START DATA TO EXAMINE
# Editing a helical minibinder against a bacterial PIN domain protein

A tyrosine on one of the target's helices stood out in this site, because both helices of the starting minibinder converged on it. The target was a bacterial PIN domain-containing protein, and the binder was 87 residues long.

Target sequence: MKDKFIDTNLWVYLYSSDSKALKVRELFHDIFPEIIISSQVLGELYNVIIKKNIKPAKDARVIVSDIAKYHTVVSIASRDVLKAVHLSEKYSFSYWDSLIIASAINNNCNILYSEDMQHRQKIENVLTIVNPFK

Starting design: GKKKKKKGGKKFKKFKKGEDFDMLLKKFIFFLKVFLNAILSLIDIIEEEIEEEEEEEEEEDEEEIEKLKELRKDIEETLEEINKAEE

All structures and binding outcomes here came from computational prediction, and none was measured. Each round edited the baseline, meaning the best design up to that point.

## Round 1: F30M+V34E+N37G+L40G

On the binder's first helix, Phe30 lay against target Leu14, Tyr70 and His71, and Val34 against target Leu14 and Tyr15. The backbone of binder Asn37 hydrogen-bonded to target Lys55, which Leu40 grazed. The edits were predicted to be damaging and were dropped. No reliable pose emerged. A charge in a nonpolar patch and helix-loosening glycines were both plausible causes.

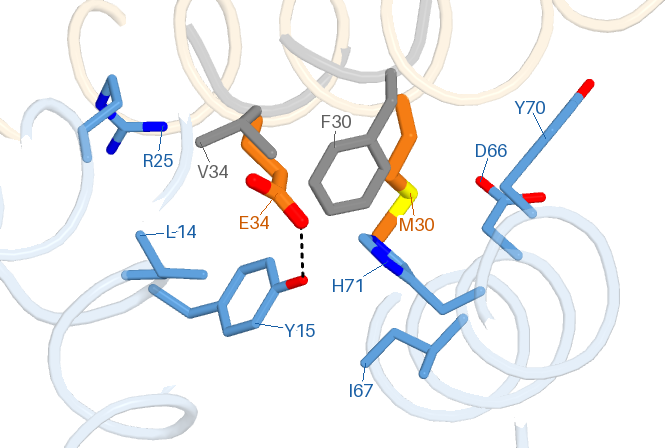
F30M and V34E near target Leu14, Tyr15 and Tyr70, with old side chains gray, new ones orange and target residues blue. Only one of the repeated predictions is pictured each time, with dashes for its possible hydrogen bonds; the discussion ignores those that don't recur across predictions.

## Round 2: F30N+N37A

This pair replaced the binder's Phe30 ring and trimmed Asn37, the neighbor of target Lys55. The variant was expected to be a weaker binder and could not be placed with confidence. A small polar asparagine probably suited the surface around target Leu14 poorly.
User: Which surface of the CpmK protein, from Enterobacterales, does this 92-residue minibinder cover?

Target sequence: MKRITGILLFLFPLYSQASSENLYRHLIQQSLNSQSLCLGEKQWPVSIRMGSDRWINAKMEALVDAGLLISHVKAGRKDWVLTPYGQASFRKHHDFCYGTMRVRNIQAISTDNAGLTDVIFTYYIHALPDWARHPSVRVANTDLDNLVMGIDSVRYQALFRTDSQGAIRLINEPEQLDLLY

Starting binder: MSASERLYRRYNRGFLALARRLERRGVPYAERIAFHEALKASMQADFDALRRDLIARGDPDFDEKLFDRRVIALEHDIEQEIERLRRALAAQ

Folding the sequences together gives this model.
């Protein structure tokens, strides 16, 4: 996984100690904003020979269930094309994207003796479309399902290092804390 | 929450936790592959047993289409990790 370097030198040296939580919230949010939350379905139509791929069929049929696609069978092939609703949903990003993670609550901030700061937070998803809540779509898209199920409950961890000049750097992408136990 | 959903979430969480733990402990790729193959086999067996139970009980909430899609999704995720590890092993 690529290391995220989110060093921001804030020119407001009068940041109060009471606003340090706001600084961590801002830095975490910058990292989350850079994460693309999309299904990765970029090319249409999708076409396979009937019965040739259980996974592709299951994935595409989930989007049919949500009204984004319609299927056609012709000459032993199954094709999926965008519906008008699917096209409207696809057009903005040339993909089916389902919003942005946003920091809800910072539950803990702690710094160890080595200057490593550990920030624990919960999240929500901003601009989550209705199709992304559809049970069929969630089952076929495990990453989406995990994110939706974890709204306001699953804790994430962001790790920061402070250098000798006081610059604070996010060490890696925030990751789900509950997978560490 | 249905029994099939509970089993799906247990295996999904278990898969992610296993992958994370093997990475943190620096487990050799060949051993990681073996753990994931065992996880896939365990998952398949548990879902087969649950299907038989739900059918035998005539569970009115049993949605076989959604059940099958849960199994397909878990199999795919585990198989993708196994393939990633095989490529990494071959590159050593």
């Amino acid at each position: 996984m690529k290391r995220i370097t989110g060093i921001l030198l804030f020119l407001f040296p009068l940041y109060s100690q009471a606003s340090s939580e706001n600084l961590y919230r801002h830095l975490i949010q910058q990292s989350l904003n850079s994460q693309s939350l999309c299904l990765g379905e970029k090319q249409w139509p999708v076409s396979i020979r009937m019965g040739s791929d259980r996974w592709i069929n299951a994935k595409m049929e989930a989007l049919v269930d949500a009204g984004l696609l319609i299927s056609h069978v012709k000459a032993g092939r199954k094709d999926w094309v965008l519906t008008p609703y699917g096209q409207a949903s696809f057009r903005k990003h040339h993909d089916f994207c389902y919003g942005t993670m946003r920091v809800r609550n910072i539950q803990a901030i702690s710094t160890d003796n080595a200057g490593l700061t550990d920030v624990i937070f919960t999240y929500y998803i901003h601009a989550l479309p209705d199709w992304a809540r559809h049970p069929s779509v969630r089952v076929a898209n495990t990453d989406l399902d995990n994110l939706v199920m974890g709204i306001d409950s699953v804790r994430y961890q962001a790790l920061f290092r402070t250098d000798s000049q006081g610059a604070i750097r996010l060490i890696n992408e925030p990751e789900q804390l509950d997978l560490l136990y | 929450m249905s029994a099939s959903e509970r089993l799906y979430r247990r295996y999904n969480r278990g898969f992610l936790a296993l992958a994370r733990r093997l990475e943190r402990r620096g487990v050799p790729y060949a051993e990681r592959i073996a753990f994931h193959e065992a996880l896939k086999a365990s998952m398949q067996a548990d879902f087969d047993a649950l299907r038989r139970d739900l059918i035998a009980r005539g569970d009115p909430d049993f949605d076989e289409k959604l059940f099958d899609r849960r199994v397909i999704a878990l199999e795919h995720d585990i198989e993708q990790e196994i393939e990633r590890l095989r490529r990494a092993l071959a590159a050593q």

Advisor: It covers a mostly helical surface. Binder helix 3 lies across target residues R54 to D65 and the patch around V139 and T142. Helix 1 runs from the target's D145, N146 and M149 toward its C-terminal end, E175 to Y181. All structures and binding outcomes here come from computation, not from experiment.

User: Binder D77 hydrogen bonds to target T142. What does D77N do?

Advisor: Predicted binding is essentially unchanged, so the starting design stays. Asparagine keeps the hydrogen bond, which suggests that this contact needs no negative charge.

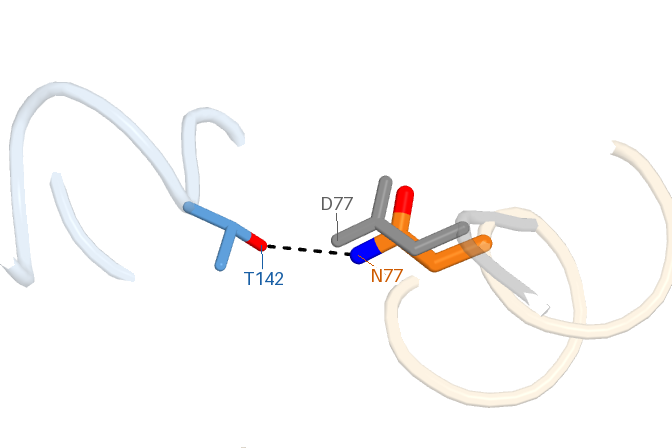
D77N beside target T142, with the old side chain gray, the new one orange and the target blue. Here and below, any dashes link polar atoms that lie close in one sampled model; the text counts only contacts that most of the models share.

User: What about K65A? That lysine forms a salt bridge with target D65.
END DATA TO EXAMINE
> [EXERCISE]: Only one stretch of the data above is needed. Restate it word for word, from the line containing "## Round 2: F30N+N37A" through the line containing "User: Which surface", both ends included.

> [RESPONSE TO THE TASK]:
## Round 2: F30N+N37A

This pair replaced the binder's Phe30 ring and trimmed Asn37, the neighbor of target Lys55. The variant was expected to be a weaker binder and could not be placed with confidence. A small polar asparagine probably suited the surface around target Leu14 poorly.
User: Which surface of the CpmK protein, from Enterobacterales, does this 92-residue minibinder cover?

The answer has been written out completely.